William Keegan 

Jeremy Hunt knows Brexit Britain can’t afford to cut taxes

The chancellor is prepared to inflict yet more austerity to pay for a budget bribe. But the UK needs more spending, not less
  
  

Close-up of Jeremy Hunt leaving 11 Downing Street, with the number 11 on the door visible, out of focus, behind him
Jeremy Hunt’s scope for tax cuts is limited – but he should not be trying to make them at all. Photograph: Toby Melville/Reuters

“When I was young, it grew on me by the minute
That we were outside Europe and should be in it
Now I am old and we are back outside it
I simply can’t abide it.”

This clerihew was sent to me out of the blue by Martin Bell, the celebrated former BBC foreign correspondent who became known as the Man in the White Suit during his 1997-2001 spell in parliament as the independent MP for Tatton.

It seems to me to capture the feelings of so many people I meet or who write to me.
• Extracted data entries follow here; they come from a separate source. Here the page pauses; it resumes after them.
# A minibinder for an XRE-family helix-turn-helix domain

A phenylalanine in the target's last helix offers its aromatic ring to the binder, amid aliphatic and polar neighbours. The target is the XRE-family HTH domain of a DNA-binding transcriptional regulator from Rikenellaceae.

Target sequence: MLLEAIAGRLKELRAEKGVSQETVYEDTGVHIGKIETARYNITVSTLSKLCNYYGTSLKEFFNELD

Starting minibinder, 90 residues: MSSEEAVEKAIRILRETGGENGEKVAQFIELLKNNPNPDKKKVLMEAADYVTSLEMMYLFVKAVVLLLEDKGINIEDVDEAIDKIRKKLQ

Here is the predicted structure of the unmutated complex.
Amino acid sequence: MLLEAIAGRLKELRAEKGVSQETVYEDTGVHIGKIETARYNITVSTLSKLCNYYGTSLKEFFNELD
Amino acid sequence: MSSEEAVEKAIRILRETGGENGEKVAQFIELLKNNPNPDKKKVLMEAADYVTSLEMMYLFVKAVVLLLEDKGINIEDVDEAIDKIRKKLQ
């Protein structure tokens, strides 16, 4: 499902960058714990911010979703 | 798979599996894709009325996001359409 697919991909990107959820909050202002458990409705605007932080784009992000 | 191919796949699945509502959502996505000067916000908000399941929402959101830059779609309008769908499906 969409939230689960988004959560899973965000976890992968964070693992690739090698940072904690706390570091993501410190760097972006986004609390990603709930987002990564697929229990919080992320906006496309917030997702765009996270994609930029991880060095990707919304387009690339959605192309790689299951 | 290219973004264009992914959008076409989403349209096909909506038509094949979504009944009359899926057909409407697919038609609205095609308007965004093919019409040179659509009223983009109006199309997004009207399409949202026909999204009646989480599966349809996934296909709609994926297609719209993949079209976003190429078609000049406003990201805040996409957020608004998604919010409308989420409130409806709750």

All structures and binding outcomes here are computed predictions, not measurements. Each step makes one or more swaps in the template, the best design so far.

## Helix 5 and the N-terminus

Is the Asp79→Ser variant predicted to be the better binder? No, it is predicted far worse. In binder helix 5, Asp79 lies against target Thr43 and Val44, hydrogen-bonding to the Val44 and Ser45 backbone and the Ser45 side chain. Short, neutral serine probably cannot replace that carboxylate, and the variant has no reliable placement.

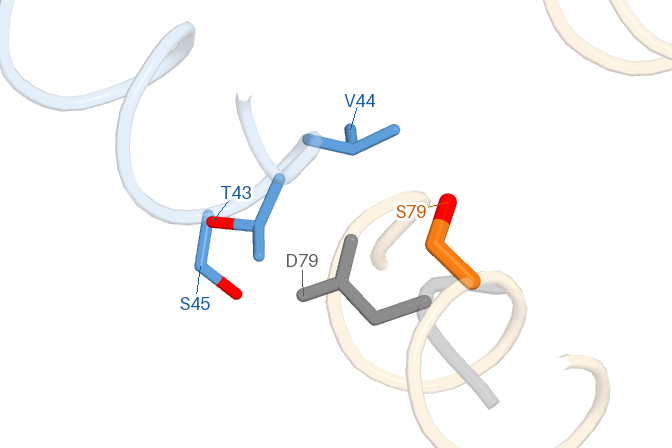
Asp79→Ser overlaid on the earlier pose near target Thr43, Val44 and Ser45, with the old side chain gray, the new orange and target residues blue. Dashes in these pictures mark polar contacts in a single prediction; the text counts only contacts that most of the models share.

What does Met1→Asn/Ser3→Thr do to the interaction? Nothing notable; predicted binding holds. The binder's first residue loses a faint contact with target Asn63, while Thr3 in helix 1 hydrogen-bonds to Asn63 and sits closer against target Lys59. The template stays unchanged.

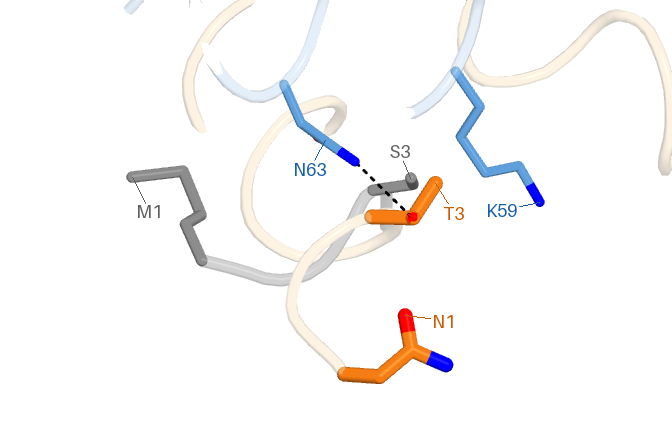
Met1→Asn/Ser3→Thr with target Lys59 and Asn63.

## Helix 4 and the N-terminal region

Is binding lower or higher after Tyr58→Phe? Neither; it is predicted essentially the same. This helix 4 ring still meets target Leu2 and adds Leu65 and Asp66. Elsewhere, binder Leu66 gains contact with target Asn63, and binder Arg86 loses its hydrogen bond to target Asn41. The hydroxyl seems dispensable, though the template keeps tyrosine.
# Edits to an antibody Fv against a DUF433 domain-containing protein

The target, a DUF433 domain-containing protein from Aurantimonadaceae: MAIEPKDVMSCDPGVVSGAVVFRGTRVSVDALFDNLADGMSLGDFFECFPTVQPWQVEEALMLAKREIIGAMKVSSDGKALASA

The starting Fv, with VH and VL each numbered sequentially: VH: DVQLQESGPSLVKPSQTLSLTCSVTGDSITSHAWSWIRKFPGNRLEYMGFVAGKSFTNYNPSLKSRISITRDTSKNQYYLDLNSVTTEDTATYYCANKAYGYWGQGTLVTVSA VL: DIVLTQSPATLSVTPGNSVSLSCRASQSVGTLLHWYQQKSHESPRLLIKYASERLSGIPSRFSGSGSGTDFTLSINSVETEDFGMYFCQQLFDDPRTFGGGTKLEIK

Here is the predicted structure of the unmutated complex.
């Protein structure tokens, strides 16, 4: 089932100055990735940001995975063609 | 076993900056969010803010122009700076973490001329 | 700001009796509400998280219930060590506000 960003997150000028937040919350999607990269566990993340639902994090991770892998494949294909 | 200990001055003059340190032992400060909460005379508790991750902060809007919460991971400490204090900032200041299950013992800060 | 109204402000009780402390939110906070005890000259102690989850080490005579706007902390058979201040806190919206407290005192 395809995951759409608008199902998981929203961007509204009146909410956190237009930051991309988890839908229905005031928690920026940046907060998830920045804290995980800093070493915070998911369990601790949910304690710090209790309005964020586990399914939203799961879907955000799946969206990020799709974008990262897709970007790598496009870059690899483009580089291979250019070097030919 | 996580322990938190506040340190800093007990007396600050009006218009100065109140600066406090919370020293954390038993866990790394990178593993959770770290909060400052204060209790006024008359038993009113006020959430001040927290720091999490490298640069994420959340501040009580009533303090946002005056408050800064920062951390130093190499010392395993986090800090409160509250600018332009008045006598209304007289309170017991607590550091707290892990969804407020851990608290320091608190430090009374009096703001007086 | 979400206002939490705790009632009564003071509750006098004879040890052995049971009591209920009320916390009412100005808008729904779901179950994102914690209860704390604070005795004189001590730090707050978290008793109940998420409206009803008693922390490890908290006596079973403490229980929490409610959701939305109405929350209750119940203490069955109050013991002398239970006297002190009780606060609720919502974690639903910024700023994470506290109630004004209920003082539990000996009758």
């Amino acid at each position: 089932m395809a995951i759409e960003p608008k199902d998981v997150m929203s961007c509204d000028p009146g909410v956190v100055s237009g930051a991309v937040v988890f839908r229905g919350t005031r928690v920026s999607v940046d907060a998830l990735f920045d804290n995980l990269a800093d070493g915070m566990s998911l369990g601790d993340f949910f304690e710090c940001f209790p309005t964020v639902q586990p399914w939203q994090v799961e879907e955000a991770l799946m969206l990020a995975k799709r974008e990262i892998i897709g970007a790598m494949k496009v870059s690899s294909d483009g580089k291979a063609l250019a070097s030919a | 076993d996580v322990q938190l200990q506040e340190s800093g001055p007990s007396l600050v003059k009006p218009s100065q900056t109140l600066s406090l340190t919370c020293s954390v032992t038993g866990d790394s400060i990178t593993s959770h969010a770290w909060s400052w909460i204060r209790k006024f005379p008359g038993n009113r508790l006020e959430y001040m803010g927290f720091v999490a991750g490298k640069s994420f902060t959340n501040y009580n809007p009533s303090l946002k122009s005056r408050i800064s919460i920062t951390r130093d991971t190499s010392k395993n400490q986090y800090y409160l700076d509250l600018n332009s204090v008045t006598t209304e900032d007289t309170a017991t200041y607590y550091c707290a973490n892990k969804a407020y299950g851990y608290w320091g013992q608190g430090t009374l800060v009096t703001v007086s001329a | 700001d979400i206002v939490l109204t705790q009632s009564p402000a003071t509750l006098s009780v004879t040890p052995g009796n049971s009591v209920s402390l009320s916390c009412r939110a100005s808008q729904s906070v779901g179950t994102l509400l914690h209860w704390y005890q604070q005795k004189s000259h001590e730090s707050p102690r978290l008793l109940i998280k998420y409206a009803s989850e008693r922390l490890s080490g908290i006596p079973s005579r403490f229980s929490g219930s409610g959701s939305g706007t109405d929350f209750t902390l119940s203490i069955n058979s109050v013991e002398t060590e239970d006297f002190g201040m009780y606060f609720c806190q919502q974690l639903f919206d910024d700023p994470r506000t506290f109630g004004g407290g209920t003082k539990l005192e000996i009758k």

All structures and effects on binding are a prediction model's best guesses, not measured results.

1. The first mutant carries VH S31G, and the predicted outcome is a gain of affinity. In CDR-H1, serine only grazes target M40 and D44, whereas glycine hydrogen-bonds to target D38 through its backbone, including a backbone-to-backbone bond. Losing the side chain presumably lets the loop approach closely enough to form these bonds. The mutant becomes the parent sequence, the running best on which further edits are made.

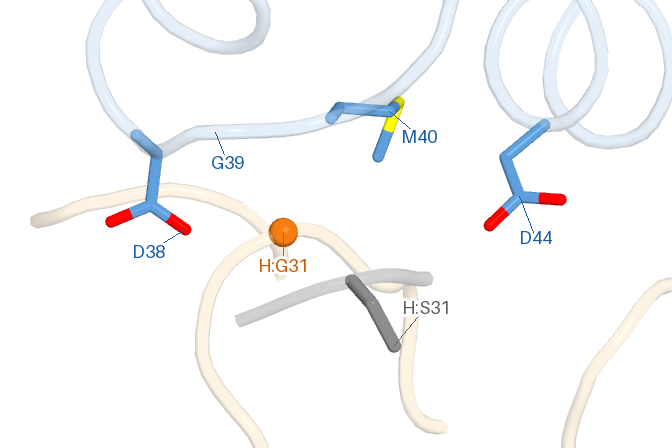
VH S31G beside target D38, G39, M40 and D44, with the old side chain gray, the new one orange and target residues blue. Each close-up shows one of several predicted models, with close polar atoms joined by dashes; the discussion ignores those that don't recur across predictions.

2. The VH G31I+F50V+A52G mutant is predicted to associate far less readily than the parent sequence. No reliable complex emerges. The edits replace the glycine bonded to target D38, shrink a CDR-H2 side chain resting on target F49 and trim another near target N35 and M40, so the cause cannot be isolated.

We are of course still part of the continent of Europe, and always will be, but the European Economic Community, or the European Union it became, would not fit so well in such a neat, Ogden Nash-style verse. We know what he means when he says we are now outside Europe.

The chancellor, Jeremy Hunt, knows too, as he dots the i’s and crosses the t’s on his much-trailed budget, to be unveiled – finally! – on Wednesday. Hunt was a Remainer and fully aware of the self-harm, and indeed absurdity, of Brexit. With the Office for Budget Responsibility estimating a hit to the economy of 4% of GDP, Goldman Sachs putting it at 5%, and the National Institute of Economic and Social Research calculating up to 6%, Hunt knows that anything up to £40bn (the Centre for European Reform estimate) may have been knocked off the “headroom” he has for budgetary concessions. The tax-cutting Brexiters have been hoist by their own petard.

A combination of speculation and inspired – or uninspired – leaks has produced a situation where Hunt is said to have limited scope for tax cuts. But the independent Institute for Fiscal Studies has warned that the kind of tax cuts the Tories want would have to be counterbalanced by reductions in public expenditure. And this at a time when the budgets of so many public services have been pared to the bone.

As the IFS says: “The economic case for tax cuts is weak. The public finances remain in a poor position.” The irony is that the foresee­able strains on much-needed public spending indicate that taxes will have to rise to enable the nation to cope with the many demands now being made on the public weal. The International Monetary Fund says the same. Yet neither main party admits this.

It is obvious that the government, with all this stuff about tax cuts to help working people, wishes to bribe the electorate by claiming to ease the hardship imposed by cost of living pressures, while effecting this at the cost of even more austerity in the public sector. In fact, the main beneficiaries of tax cuts would be middle- and upper-income earners, not “hard-pressed working people”.

This ailing government is presumably making the cynical political calculation that short-term tax relief is worth trying even at the cost of yet more austerity.

Older readers may recall that early on in the post-2010 era of austerity, I quoted my late friend David Cornwell, aka John le Carré, who told me: “It’s planned penury.” And so it turned out for so many people in this benighted country.

Rachel Reeves, the shadow chancellor, was recently quoted by my colleague Larry Elliott as saying: “The next government – Conservative or Labour – will inherit the worst set of economic circumstances since the second world war.”

The problems facing the country do evoke parallels with the immediate post-1945 situation. Moreover, they demand an Attlee-style grasp of the need for bold measures, starting with a vast investment programme founded not on the kind of fiscal rules that imply continued austerity, but on the assumption that sensible investment pays dividends if you take the long view, and are not hidebound by annual budgets and arbitrarily chosen fiscal rules.

The Attlee government knew about the need for regional policy, well described in the memoirs of Douglas Jay, a prominent member of Attlee’s cabinet. Regional policy is now known as “devolution”. Under the auspices of Harvard University and King’s College London, a new report examining the UK’s feeble growth performance argues in favour of a more equitable regional balance, with more power given to local leaders throughout the regions.

At a panel discussion on the report, Sir John Kingman, a former senior Treasury official, and now chairman of Legal & General, complained that international investors get a poor reception here. Brexit, I could not help thinking. He said – I suspect only half-jokingly – that Gordon Brown’s chancellorship had brought lots of money to the regions but no devolution, whereas George Osborne’s brought plenty of devolution but no money.

Yes, Osborne was the chief begetter of Le Carré’s “planned penury”, and if Labour win they will be saddled with the consequences, as Reeves knows only too well.